Half An Inch Of Water
One Hundred Shadows
By Hwang Jungeun
Hwang Jungeun’s 2010 One Hundred Shadows is a stand-alone modern novel with fantastic elements. The upcoming 2024 edition is of Jung Yewon’s 2016 English translation.
Eungyo likes Mujae. Mujae likes Eungyo. Economic progress does not take into account either Eungyo or Mujae.
Having been bullied in school, Eungyo dropped out. She found work at Mr. Yeo’s repair shop, where she supplied much needed customer service and organizational skills. Dropout Mujae apprenticed at a transformer workshop. Both shops are in the same ramshackle electronics market. Young woman and young man met.
While their mutual attraction is obvious, they lack courting skills. No whirlwind romance for them. The pair do spend their spare time awkwardly enjoying each other’s company. There are occasional inarticulate attempts to move towards more intimacy… which fail. Still, the couple sticks together.
Two looming threats in this setting.
- Shadows. From time to time, people’s shadows will “rise” and manifest as independent entities. The rising often precedes the demise of the person whose shadow this is. Best to keep a close eye on one’s shadow.
- Gentrification. The market where Eungyo and Mujae work is housed in a dilapidated warehouse on land that is becoming increasingly developable. Forced gentrification looms. A lucky few market shop owners might make a profit but the workers will get nothing. They will lose their jobs and be shunted off to less desirable slums. This would of course affect Eungyo and Mujae.
Hungry shadows are a long-term concern. Forced gentrification is immediate. Our protagonists can do nothing about either.
~oOo~
This novel was inspired in part by the 2009 Yongsan apartment building incident, in which efforts to resist gentrification were violently suppressed at the cost of six lives. With that in mind, as well as knowing that Korean authors often feel no obligation to provide a happy ending1, I expected the plot to spiral towards calamity. If the gentrification plot element wouldn’t end in tragedy, hungry shadows should surely do away with the hapless couple.
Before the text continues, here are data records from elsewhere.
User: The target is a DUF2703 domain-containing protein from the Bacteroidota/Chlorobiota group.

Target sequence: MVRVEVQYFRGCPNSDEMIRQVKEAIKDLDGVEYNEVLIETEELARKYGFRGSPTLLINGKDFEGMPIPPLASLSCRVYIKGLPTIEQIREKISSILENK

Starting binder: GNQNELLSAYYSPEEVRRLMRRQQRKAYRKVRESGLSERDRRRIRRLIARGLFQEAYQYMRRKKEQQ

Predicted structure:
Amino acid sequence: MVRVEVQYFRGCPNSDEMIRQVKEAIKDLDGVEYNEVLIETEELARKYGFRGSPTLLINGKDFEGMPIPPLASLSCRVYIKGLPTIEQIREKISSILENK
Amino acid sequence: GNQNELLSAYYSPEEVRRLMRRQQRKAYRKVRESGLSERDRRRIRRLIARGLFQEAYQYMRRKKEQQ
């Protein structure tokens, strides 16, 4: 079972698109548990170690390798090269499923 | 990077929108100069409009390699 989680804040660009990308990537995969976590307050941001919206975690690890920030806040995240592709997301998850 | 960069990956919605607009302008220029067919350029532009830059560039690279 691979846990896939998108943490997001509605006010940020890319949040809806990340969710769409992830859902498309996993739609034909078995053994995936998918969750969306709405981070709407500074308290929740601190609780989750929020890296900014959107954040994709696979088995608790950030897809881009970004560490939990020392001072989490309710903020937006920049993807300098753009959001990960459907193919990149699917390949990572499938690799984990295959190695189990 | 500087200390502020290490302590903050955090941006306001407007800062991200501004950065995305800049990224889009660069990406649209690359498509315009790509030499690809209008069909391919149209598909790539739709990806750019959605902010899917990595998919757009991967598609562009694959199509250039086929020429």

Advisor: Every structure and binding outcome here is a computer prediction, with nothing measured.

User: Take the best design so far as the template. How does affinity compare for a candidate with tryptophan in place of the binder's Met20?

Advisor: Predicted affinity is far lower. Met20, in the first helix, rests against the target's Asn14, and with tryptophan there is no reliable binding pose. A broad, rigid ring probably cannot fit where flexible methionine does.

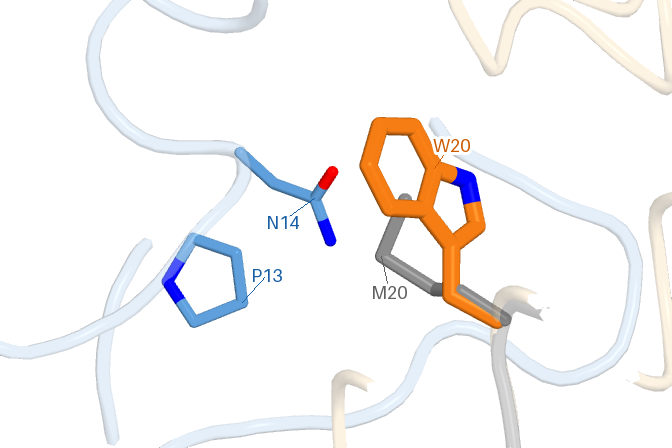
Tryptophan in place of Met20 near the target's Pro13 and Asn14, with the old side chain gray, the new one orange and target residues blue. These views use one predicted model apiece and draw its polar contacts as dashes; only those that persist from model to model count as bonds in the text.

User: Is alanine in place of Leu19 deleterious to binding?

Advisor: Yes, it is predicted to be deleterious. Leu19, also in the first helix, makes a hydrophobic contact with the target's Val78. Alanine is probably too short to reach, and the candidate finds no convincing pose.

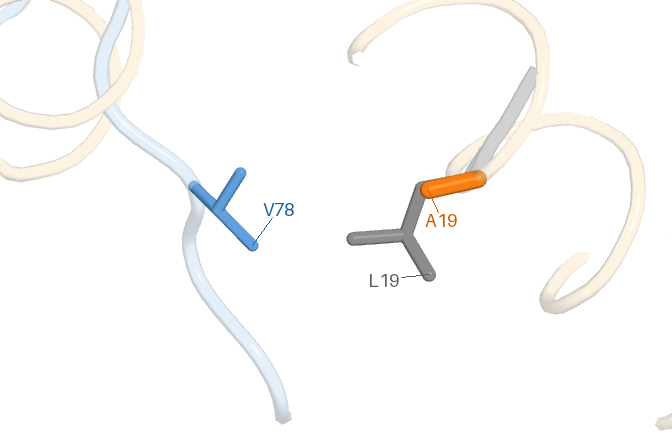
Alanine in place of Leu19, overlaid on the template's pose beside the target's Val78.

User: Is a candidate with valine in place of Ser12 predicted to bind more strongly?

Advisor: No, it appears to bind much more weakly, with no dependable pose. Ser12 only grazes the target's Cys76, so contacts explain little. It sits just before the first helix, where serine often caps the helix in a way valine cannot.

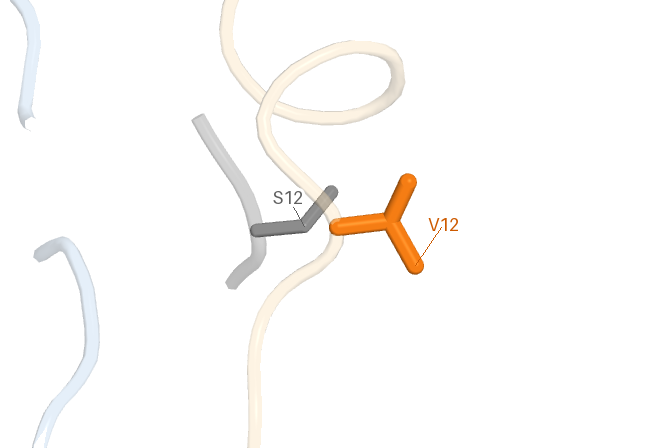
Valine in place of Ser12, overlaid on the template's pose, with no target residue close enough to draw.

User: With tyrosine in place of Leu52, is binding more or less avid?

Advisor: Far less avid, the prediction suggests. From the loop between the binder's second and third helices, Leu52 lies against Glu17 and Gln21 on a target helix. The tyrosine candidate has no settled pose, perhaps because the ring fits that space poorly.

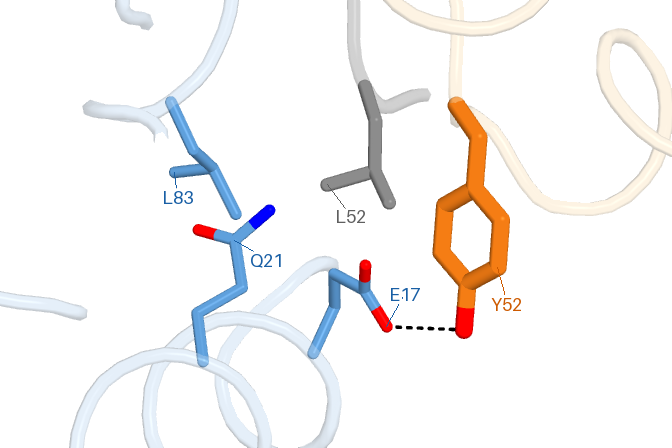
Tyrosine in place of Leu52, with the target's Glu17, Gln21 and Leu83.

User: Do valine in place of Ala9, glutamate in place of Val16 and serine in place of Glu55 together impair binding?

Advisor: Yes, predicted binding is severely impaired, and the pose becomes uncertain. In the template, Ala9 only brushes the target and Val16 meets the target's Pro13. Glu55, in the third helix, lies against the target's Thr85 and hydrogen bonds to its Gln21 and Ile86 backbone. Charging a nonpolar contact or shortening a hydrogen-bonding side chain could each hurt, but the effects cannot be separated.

I was wrong. One Hundred Shadows is oddly upbeat, at least compared to the book I expected to read.
Eungyo and Mujae’s relationship might seem hopeless, but in the end, it isn’t. To say more would be a spoiler.
Poverty and homelessness might be bearing down on Eungyo and Mujae; perhaps shadow death is around the corner. But right now their lives are OK. That’s probably the happiest ending one could expect.
One Hundred Shadows is available for pre-order here (Amazon US), here (Amazon Canada), here (Amazon UK), here (Barnes & Noble), here (Chapters-Indigo), and here (Words Worth Books). I did not find One Hundred Shadows at Apple Books.
1: Perhaps I am also predisposed to expect calamity by being forced to read CanLit in school. In CanLit, a third-act fatality is de rigueur.